==== Material supplied ====

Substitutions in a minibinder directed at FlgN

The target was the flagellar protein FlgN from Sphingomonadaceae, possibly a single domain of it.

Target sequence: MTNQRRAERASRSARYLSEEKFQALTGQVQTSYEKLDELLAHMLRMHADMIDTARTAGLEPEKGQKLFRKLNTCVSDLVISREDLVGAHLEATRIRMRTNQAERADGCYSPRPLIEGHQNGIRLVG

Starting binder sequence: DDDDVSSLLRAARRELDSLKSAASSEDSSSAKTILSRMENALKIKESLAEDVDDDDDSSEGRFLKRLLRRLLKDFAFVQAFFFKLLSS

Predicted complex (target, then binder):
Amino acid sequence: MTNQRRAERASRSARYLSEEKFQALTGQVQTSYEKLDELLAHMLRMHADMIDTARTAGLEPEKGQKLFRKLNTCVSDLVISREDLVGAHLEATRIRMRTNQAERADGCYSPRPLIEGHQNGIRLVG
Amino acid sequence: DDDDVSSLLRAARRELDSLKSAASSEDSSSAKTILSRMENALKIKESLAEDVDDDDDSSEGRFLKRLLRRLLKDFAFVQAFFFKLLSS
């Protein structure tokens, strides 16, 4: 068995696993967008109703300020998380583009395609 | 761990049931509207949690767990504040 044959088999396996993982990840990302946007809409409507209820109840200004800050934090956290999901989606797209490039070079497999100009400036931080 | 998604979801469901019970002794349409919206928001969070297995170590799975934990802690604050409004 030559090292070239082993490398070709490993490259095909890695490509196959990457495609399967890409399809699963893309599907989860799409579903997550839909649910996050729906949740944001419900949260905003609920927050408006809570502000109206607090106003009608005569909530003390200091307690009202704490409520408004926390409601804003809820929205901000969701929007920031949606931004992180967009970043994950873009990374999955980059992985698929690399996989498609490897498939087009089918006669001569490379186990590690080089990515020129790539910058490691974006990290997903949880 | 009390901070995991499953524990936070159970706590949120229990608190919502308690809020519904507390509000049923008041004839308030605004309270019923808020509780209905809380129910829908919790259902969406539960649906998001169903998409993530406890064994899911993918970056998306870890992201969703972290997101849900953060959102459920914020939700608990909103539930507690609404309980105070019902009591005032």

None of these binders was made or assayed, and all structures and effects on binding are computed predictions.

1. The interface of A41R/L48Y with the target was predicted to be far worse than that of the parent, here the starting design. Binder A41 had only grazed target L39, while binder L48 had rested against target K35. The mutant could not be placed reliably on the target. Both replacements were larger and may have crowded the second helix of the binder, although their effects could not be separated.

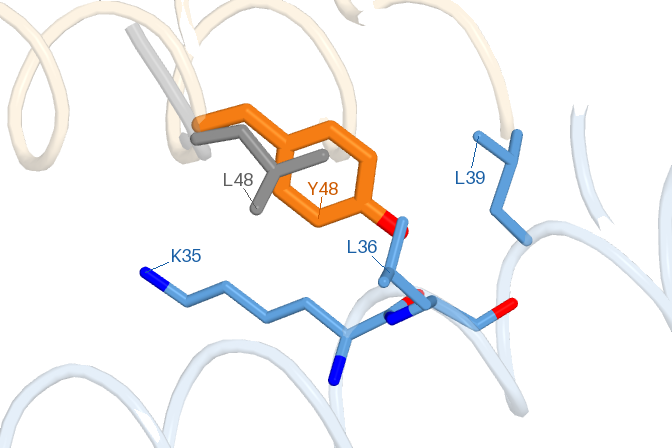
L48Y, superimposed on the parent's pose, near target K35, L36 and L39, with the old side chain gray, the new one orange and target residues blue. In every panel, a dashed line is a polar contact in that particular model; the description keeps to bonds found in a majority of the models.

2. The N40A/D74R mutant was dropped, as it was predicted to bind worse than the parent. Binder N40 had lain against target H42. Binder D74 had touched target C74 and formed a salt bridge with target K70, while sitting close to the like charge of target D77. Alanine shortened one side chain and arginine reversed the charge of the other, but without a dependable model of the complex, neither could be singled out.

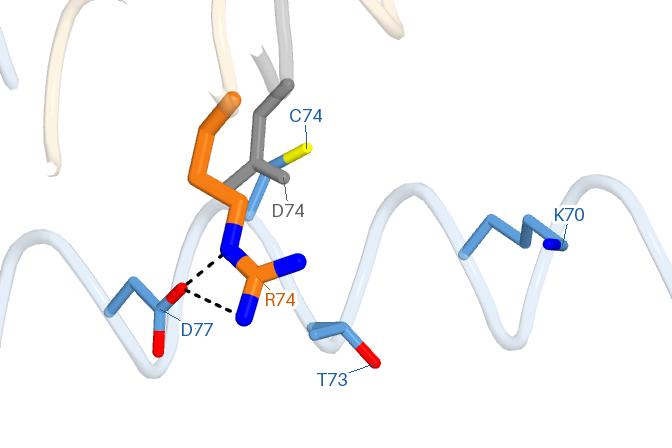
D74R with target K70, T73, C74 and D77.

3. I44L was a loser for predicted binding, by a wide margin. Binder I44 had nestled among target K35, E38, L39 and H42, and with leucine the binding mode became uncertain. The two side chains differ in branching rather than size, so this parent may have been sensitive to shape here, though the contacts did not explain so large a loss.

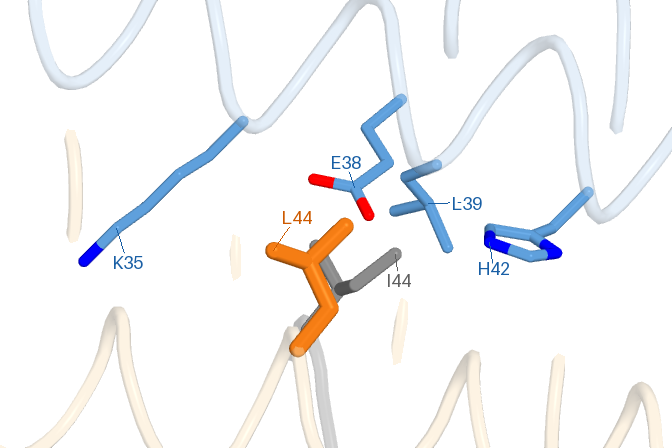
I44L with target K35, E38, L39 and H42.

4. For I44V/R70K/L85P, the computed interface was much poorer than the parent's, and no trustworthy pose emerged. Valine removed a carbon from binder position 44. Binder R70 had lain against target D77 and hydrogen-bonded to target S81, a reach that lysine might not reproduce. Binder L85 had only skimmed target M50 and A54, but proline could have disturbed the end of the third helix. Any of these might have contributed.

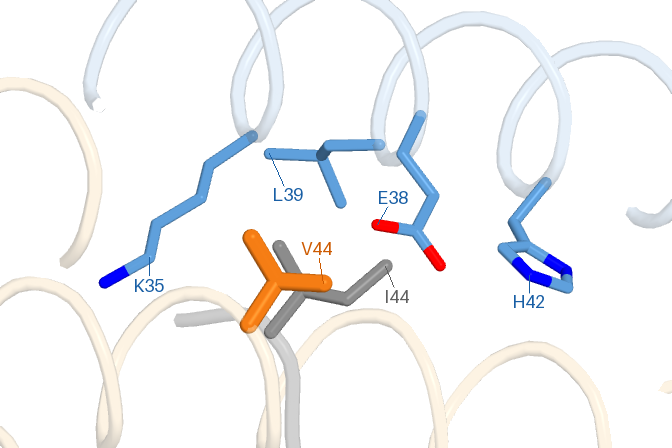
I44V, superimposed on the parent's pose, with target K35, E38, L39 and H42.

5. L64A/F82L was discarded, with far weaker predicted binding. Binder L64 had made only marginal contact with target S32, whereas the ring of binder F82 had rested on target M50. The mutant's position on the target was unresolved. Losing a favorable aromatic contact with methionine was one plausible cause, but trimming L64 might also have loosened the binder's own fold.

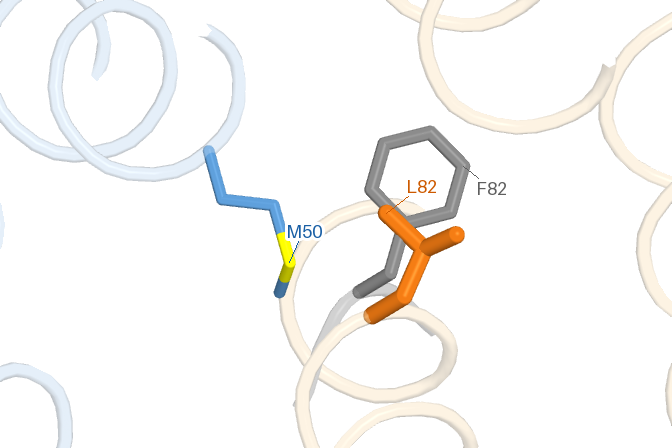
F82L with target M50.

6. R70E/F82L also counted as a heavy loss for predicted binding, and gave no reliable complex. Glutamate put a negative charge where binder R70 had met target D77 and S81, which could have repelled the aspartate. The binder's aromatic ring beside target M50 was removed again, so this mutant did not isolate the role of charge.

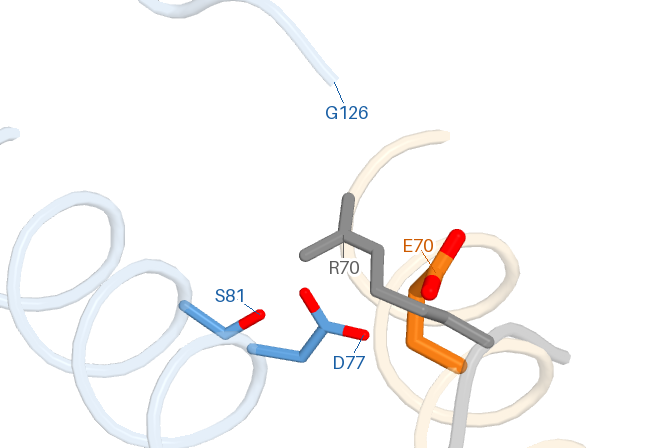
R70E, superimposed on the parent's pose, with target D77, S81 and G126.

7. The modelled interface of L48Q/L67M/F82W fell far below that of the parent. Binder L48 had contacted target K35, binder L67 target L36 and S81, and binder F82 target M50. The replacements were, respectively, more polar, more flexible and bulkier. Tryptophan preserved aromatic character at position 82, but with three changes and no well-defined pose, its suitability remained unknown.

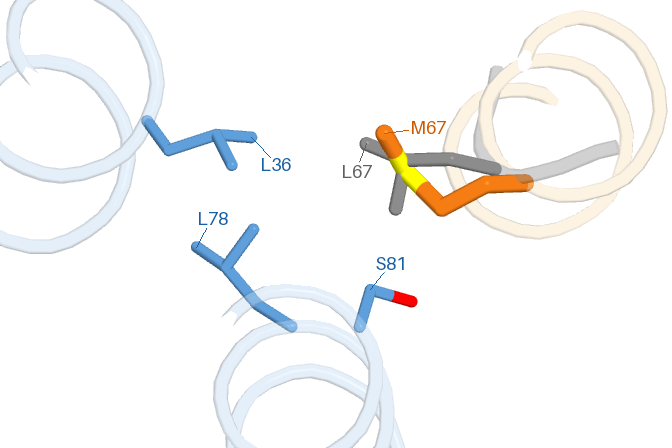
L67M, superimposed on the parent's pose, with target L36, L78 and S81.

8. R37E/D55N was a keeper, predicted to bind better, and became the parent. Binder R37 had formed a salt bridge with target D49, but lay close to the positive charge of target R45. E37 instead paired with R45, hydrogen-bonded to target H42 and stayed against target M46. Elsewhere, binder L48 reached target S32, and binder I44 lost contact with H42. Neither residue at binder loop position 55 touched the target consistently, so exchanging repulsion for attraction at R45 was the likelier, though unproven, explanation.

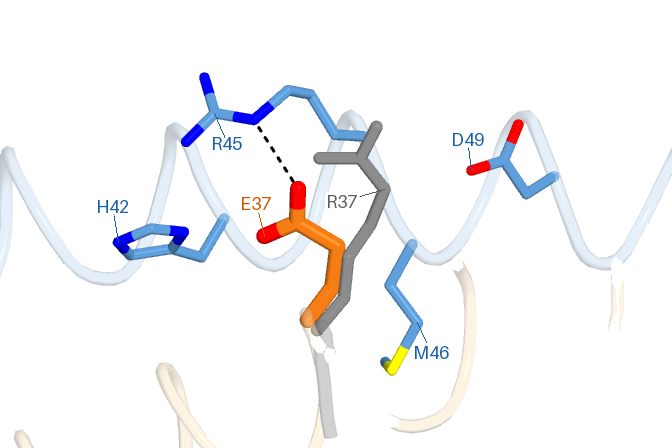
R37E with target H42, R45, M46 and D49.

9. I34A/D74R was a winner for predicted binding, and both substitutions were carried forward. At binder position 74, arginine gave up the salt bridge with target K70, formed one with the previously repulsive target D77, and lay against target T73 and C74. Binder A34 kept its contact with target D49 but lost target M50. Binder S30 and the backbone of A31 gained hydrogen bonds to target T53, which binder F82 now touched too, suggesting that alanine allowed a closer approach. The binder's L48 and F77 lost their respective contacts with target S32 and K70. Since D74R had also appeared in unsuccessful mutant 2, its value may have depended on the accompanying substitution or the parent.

====

Count every line of the records that holds "MTNQRRAERASRSARYLSEEKFQALTGQVQTSYEKLDELLAHMLRMHADMIDTARTAGLEPEKGQKLFRKLNTCVSDLVISREDLVGAHLEATRIRMRTNQAERADGCYSPRPLIEGHQNGIRLVG". State the number, nothing else.

2